TASK BRIEF: Please reproduce all the records exactly while leaving out their pictures.

TASK INPUT:
--------------------------------
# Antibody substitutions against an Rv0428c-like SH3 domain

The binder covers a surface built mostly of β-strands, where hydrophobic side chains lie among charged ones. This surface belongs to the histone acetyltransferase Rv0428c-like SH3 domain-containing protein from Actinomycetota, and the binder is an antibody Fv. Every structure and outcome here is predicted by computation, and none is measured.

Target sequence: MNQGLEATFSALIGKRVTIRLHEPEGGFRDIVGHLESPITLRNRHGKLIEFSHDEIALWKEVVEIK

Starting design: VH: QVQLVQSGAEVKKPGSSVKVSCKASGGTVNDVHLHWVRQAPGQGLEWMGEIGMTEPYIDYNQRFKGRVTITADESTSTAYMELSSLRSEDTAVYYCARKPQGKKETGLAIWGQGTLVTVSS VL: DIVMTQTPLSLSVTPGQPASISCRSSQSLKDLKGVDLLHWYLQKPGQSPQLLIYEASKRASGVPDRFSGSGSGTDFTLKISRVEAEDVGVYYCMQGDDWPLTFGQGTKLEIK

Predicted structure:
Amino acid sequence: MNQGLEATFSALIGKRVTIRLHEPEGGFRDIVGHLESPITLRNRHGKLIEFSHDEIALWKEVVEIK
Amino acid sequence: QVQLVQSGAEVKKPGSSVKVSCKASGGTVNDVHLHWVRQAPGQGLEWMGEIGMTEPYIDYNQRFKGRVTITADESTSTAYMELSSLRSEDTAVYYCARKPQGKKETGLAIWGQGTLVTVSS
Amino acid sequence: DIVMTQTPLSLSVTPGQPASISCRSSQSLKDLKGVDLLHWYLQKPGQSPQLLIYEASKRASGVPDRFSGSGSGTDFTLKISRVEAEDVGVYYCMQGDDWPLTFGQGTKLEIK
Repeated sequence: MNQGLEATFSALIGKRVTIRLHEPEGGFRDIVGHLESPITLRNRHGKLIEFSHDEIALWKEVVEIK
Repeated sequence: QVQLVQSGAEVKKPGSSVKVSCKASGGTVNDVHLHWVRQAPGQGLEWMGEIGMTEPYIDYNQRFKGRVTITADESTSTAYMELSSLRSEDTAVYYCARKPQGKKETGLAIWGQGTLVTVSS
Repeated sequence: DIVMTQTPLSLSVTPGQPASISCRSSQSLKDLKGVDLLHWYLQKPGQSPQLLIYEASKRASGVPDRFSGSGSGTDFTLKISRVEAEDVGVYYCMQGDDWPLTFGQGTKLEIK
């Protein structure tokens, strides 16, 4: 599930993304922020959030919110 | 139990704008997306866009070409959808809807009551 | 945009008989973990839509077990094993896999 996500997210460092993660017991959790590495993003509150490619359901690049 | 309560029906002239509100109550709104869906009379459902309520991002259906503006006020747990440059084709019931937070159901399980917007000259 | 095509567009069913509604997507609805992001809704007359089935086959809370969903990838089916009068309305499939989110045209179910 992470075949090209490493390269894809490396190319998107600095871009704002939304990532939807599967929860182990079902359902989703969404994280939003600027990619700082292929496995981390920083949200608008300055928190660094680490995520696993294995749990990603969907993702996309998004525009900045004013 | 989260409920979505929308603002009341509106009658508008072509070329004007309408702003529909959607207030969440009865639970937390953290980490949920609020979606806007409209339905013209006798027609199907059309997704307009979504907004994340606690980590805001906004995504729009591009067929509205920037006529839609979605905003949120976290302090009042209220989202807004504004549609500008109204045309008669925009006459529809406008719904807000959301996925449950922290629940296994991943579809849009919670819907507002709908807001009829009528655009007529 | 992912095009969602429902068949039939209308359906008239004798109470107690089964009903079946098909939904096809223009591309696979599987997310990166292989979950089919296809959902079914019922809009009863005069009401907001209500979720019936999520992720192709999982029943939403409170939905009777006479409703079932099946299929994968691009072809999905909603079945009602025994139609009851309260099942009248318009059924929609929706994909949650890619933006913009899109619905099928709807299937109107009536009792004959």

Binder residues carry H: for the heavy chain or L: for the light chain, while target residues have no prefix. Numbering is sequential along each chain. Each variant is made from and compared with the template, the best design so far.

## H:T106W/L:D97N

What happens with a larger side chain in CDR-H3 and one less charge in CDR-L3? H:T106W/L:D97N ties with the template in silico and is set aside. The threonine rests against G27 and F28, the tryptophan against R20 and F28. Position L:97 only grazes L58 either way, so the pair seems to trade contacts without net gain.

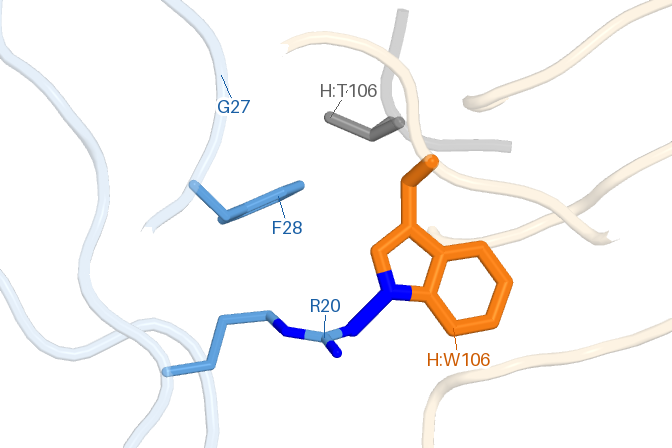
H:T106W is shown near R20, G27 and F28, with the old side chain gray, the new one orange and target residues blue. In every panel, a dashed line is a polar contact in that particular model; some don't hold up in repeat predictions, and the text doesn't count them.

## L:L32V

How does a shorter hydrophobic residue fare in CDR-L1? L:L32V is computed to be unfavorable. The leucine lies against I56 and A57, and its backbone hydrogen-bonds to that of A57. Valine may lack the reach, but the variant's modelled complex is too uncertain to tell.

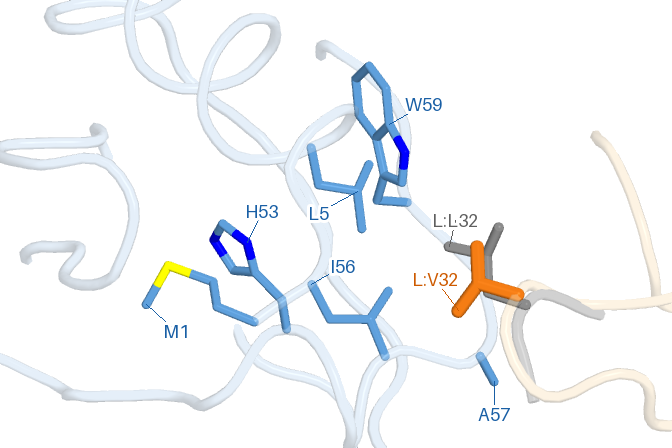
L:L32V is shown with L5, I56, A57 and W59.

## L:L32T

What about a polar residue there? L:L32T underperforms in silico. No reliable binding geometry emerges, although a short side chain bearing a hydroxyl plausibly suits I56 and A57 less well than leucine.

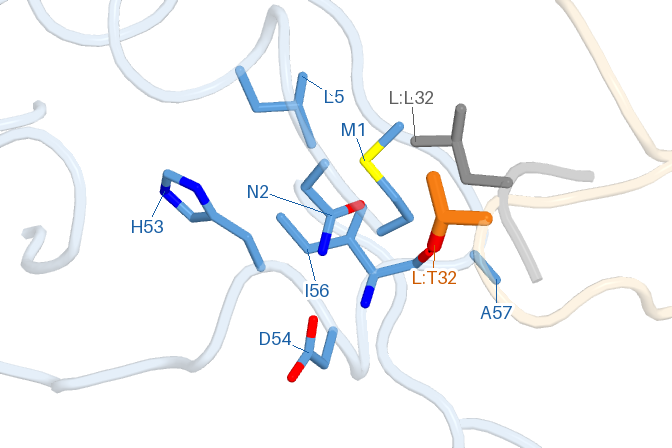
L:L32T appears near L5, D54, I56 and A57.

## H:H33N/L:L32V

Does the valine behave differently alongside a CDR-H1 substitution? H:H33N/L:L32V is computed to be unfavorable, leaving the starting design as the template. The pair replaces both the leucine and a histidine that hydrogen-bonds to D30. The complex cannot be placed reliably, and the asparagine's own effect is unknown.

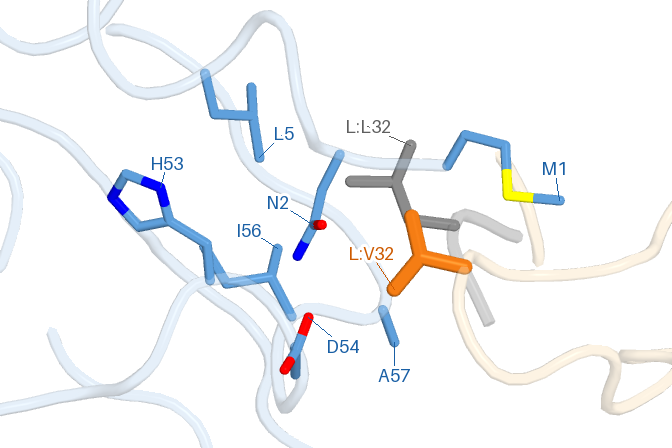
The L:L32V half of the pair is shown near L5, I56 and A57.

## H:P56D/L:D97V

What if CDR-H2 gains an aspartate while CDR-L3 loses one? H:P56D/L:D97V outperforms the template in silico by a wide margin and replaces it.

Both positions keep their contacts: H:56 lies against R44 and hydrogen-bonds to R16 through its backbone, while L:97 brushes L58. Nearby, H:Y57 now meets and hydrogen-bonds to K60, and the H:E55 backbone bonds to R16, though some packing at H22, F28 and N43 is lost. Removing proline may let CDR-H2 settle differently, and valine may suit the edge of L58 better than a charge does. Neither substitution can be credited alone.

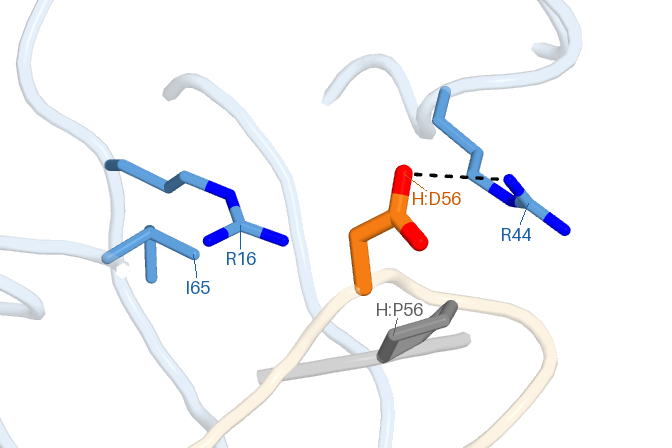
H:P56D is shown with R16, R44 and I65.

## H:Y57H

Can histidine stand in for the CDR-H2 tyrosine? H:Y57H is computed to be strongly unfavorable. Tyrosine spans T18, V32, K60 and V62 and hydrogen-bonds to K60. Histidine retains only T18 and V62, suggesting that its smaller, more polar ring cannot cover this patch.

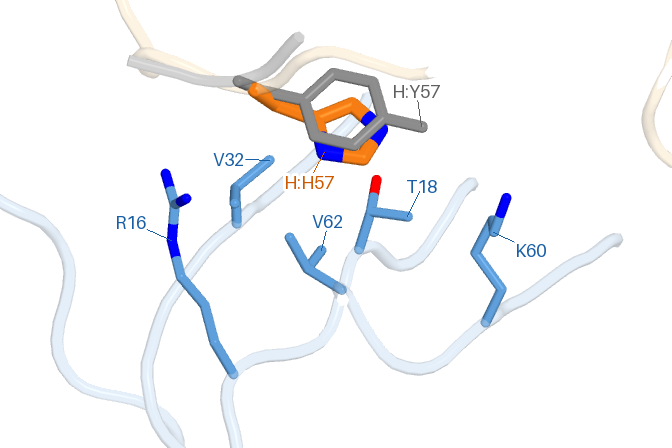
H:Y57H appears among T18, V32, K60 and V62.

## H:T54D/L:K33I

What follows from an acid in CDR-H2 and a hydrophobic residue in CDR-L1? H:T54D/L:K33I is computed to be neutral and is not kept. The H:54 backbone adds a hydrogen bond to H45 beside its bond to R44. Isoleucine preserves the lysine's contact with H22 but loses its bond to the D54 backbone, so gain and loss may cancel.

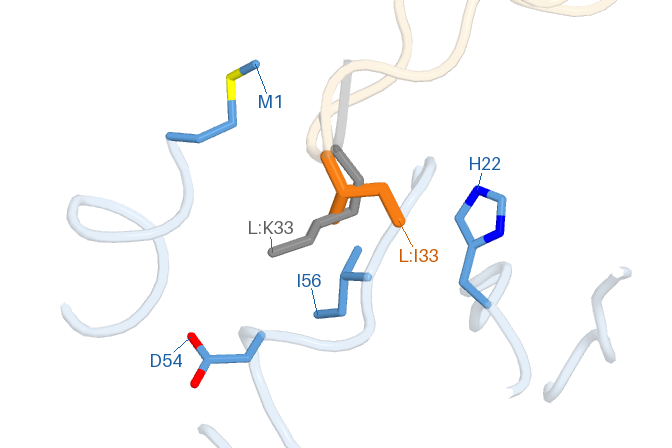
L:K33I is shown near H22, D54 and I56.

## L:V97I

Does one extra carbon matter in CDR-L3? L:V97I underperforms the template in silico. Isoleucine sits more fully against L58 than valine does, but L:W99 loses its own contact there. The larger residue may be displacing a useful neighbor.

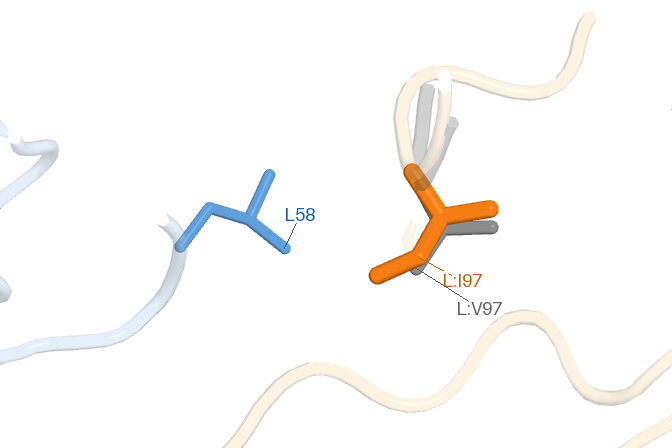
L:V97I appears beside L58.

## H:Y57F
--------------------------------
SOLUTION TO THIS PROBLEM:
# Antibody substitutions against an Rv0428c-like SH3 domain

The binder covers a surface built mostly of β-strands, where hydrophobic side chains lie among charged ones. This surface belongs to the histone acetyltransferase Rv0428c-like SH3 domain-containing protein from Actinomycetota, and the binder is an antibody Fv. Every structure and outcome here is predicted by computation, and none is measured.

Target sequence: MNQGLEATFSALIGKRVTIRLHEPEGGFRDIVGHLESPITLRNRHGKLIEFSHDEIALWKEVVEIK

Starting design: VH: QVQLVQSGAEVKKPGSSVKVSCKASGGTVNDVHLHWVRQAPGQGLEWMGEIGMTEPYIDYNQRFKGRVTITADESTSTAYMELSSLRSEDTAVYYCARKPQGKKETGLAIWGQGTLVTVSS VL: DIVMTQTPLSLSVTPGQPASISCRSSQSLKDLKGVDLLHWYLQKPGQSPQLLIYEASKRASGVPDRFSGSGSGTDFTLKISRVEAEDVGVYYCMQGDDWPLTFGQGTKLEIK

Predicted structure:
Amino acid sequence: MNQGLEATFSALIGKRVTIRLHEPEGGFRDIVGHLESPITLRNRHGKLIEFSHDEIALWKEVVEIK
Amino acid sequence: QVQLVQSGAEVKKPGSSVKVSCKASGGTVNDVHLHWVRQAPGQGLEWMGEIGMTEPYIDYNQRFKGRVTITADESTSTAYMELSSLRSEDTAVYYCARKPQGKKETGLAIWGQGTLVTVSS
Amino acid sequence: DIVMTQTPLSLSVTPGQPASISCRSSQSLKDLKGVDLLHWYLQKPGQSPQLLIYEASKRASGVPDRFSGSGSGTDFTLKISRVEAEDVGVYYCMQGDDWPLTFGQGTKLEIK
Repeated sequence: MNQGLEATFSALIGKRVTIRLHEPEGGFRDIVGHLESPITLRNRHGKLIEFSHDEIALWKEVVEIK
Repeated sequence: QVQLVQSGAEVKKPGSSVKVSCKASGGTVNDVHLHWVRQAPGQGLEWMGEIGMTEPYIDYNQRFKGRVTITADESTSTAYMELSSLRSEDTAVYYCARKPQGKKETGLAIWGQGTLVTVSS
Repeated sequence: DIVMTQTPLSLSVTPGQPASISCRSSQSLKDLKGVDLLHWYLQKPGQSPQLLIYEASKRASGVPDRFSGSGSGTDFTLKISRVEAEDVGVYYCMQGDDWPLTFGQGTKLEIK
């Protein structure tokens, strides 16, 4: 599930993304922020959030919110 | 139990704008997306866009070409959808809807009551 | 945009008989973990839509077990094993896999 996500997210460092993660017991959790590495993003509150490619359901690049 | 309560029906002239509100109550709104869906009379459902309520991002259906503006006020747990440059084709019931937070159901399980917007000259 | 095509567009069913509604997507609805992001809704007359089935086959809370969903990838089916009068309305499939989110045209179910 992470075949090209490493390269894809490396190319998107600095871009704002939304990532939807599967929860182990079902359902989703969404994280939003600027990619700082292929496995981390920083949200608008300055928190660094680490995520696993294995749990990603969907993702996309998004525009900045004013 | 989260409920979505929308603002009341509106009658508008072509070329004007309408702003529909959607207030969440009865639970937390953290980490949920609020979606806007409209339905013209006798027609199907059309997704307009979504907004994340606690980590805001906004995504729009591009067929509205920037006529839609979605905003949120976290302090009042209220989202807004504004549609500008109204045309008669925009006459529809406008719904807000959301996925449950922290629940296994991943579809849009919670819907507002709908807001009829009528655009007529 | 992912095009969602429902068949039939209308359906008239004798109470107690089964009903079946098909939904096809223009591309696979599987997310990166292989979950089919296809959902079914019922809009009863005069009401907001209500979720019936999520992720192709999982029943939403409170939905009777006479409703079932099946299929994968691009072809999905909603079945009602025994139609009851309260099942009248318009059924929609929706994909949650890619933006913009899109619905099928709807299937109107009536009792004959």

Binder residues carry H: for the heavy chain or L: for the light chain, while target residues have no prefix. Numbering is sequential along each chain. Each variant is made from and compared with the template, the best design so far.

## H:T106W/L:D97N

What happens with a larger side chain in CDR-H3 and one less charge in CDR-L3? H:T106W/L:D97N ties with the template in silico and is set aside. The threonine rests against G27 and F28, the tryptophan against R20 and F28. Position L:97 only grazes L58 either way, so the pair seems to trade contacts without net gain.

H:T106W is shown near R20, G27 and F28, with the old side chain gray, the new one orange and target residues blue. In every panel, a dashed line is a polar contact in that particular model; some don't hold up in repeat predictions, and the text doesn't count them.

## L:L32V

How does a shorter hydrophobic residue fare in CDR-L1? L:L32V is computed to be unfavorable. The leucine lies against I56 and A57, and its backbone hydrogen-bonds to that of A57. Valine may lack the reach, but the variant's modelled complex is too uncertain to tell.

L:L32V is shown with L5, I56, A57 and W59.

## L:L32T

What about a polar residue there? L:L32T underperforms in silico. No reliable binding geometry emerges, although a short side chain bearing a hydroxyl plausibly suits I56 and A57 less well than leucine.

L:L32T appears near L5, D54, I56 and A57.

## H:H33N/L:L32V

Does the valine behave differently alongside a CDR-H1 substitution? H:H33N/L:L32V is computed to be unfavorable, leaving the starting design as the template. The pair replaces both the leucine and a histidine that hydrogen-bonds to D30. The complex cannot be placed reliably, and the asparagine's own effect is unknown.

The L:L32V half of the pair is shown near L5, I56 and A57.

## H:P56D/L:D97V

What if CDR-H2 gains an aspartate while CDR-L3 loses one? H:P56D/L:D97V outperforms the template in silico by a wide margin and replaces it.

Both positions keep their contacts: H:56 lies against R44 and hydrogen-bonds to R16 through its backbone, while L:97 brushes L58. Nearby, H:Y57 now meets and hydrogen-bonds to K60, and the H:E55 backbone bonds to R16, though some packing at H22, F28 and N43 is lost. Removing proline may let CDR-H2 settle differently, and valine may suit the edge of L58 better than a charge does. Neither substitution can be credited alone.

H:P56D is shown with R16, R44 and I65.

## H:Y57H

Can histidine stand in for the CDR-H2 tyrosine? H:Y57H is computed to be strongly unfavorable. Tyrosine spans T18, V32, K60 and V62 and hydrogen-bonds to K60. Histidine retains only T18 and V62, suggesting that its smaller, more polar ring cannot cover this patch.

H:Y57H appears among T18, V32, K60 and V62.

## H:T54D/L:K33I

What follows from an acid in CDR-H2 and a hydrophobic residue in CDR-L1? H:T54D/L:K33I is computed to be neutral and is not kept. The H:54 backbone adds a hydrogen bond to H45 beside its bond to R44. Isoleucine preserves the lysine's contact with H22 but loses its bond to the D54 backbone, so gain and loss may cancel.

L:K33I is shown near H22, D54 and I56.

## L:V97I

Does one extra carbon matter in CDR-L3? L:V97I underperforms the template in silico. Isoleucine sits more fully against L58 than valine does, but L:W99 loses its own contact there. The larger residue may be displacing a useful neighbor.

L:V97I appears beside L58.

## H:Y57F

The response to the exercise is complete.